→ Directions:
Scan the listing for the word "also" and report every line that contains it.
___ Working data ___
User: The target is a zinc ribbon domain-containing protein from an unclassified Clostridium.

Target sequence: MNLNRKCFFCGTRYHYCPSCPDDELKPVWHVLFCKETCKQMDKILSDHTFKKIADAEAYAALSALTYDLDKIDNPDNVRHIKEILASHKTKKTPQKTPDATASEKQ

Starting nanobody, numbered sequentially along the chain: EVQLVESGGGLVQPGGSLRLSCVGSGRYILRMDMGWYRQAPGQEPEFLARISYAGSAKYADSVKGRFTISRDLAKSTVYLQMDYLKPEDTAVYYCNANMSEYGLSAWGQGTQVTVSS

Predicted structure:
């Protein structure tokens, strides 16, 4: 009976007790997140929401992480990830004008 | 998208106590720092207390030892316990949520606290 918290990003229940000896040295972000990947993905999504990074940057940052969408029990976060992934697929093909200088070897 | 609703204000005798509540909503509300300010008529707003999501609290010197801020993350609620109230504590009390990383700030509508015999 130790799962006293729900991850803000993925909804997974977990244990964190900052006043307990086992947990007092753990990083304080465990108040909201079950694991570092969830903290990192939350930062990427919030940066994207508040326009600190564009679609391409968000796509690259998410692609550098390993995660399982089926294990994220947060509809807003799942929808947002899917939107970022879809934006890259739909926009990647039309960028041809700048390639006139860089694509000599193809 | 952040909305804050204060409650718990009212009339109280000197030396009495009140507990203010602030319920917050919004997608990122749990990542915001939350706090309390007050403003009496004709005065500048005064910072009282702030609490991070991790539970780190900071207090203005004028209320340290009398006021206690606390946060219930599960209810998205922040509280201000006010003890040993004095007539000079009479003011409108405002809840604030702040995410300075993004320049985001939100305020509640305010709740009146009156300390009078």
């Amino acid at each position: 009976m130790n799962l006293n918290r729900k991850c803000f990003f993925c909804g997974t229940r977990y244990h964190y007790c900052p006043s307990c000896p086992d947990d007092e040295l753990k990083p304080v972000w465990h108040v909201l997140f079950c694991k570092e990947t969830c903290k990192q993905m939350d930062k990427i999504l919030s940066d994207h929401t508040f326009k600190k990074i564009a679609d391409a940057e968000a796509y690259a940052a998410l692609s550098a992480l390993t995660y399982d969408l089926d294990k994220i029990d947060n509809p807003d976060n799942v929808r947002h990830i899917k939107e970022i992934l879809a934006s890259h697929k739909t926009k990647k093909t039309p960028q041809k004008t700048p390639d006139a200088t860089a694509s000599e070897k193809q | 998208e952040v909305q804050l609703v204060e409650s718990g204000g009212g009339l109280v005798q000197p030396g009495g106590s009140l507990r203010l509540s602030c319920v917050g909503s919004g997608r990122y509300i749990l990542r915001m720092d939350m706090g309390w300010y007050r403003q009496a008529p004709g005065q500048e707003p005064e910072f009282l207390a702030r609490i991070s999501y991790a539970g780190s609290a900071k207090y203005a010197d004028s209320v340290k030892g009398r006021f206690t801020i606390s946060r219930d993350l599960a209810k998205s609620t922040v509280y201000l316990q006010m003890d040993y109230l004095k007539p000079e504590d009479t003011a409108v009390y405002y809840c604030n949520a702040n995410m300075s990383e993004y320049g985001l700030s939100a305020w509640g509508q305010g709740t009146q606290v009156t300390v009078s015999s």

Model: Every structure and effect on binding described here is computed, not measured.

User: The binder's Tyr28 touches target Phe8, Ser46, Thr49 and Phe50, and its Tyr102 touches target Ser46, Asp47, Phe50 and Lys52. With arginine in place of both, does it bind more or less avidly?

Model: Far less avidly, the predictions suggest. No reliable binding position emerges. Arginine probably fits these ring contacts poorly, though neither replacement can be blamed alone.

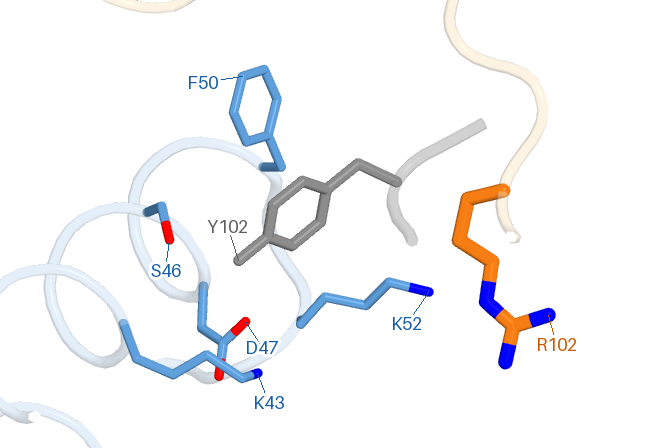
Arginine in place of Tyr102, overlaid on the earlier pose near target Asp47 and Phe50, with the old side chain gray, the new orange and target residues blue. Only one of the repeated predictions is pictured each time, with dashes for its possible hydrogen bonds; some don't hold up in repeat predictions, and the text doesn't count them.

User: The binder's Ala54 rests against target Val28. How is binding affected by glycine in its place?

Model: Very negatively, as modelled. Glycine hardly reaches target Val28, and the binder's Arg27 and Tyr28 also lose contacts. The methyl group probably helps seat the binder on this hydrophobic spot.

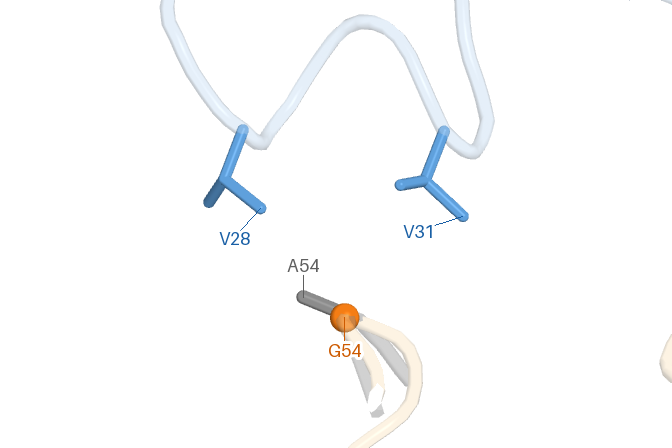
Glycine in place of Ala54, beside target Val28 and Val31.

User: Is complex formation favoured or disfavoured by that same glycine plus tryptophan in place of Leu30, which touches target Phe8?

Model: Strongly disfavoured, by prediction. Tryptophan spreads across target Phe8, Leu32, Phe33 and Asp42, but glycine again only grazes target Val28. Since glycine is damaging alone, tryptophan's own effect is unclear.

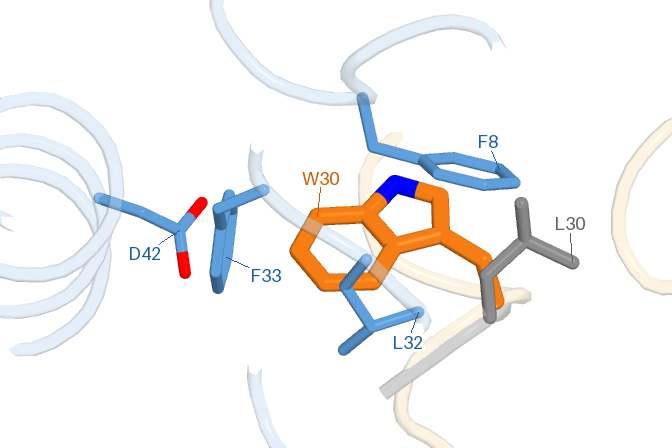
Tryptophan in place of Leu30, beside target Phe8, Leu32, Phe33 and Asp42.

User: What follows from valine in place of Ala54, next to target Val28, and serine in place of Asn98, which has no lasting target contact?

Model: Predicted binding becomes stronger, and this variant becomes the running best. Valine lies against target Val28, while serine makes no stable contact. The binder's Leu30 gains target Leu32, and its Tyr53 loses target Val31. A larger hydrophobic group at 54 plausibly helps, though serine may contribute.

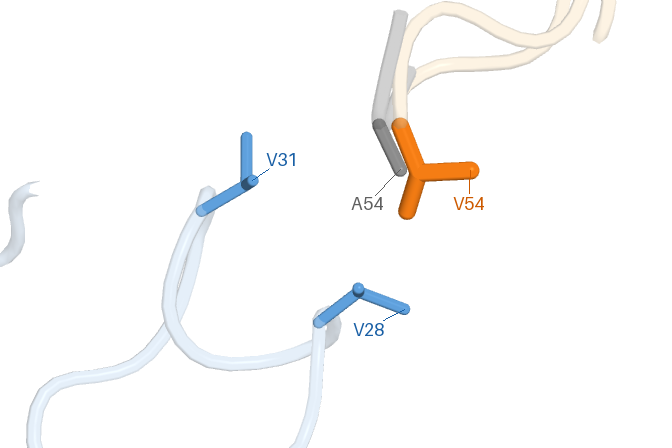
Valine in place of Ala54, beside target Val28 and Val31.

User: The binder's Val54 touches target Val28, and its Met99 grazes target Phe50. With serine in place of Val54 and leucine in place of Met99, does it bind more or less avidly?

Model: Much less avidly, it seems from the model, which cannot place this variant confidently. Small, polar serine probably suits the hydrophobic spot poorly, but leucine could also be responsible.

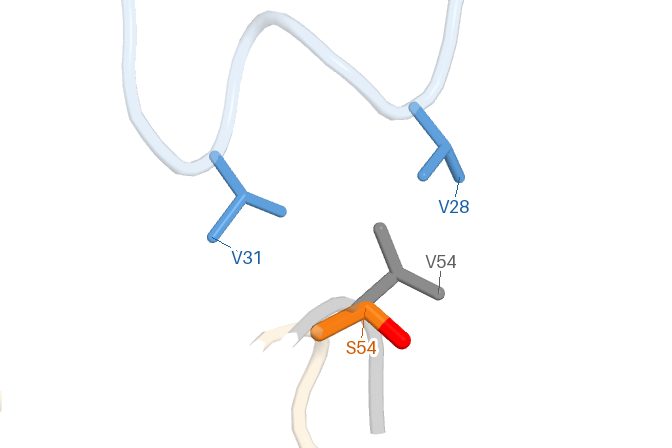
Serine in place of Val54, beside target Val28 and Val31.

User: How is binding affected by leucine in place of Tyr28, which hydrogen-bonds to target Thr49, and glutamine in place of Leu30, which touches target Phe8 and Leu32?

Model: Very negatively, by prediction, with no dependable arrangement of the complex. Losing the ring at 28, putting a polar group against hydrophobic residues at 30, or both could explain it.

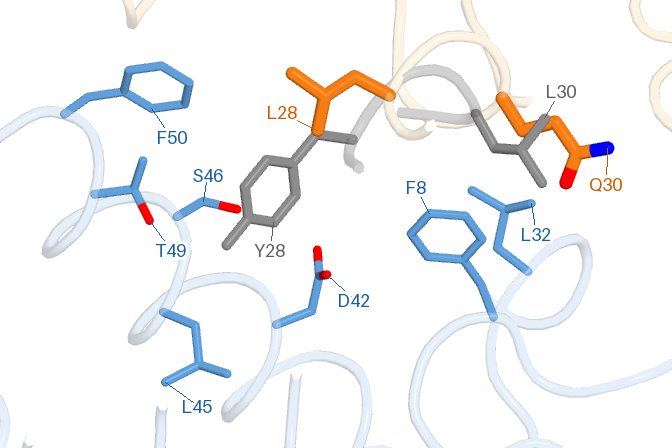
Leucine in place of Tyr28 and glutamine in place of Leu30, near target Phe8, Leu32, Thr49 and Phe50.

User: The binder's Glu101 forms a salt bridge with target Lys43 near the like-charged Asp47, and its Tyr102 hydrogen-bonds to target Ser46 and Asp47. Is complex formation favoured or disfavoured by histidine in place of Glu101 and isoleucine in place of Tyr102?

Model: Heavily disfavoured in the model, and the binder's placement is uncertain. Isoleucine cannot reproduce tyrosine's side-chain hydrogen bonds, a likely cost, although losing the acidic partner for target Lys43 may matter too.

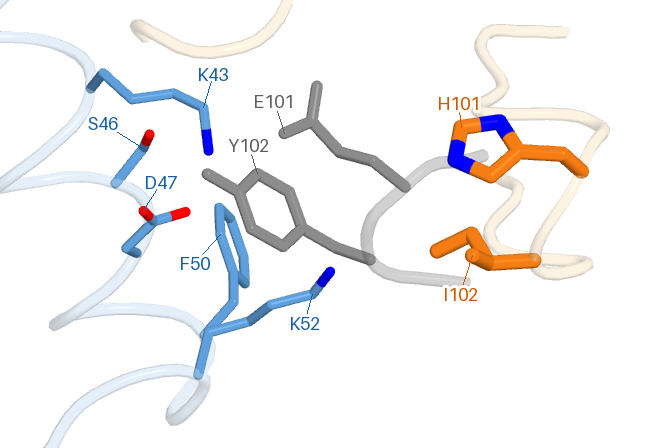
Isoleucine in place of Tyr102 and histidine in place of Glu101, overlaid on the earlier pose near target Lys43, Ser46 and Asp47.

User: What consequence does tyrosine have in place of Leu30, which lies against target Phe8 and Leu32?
___
→ Response to the exercise:
Model: Very negatively, as modelled. Glycine hardly reaches target Val28, and the binder's Arg27 and Tyr28 also lose contacts. The methyl group probably helps seat the binder on this hydrophobic spot.
Model: Much less avidly, it seems from the model, which cannot place this variant confidently. Small, polar serine probably suits the hydrophobic spot poorly, but leucine could also be responsible.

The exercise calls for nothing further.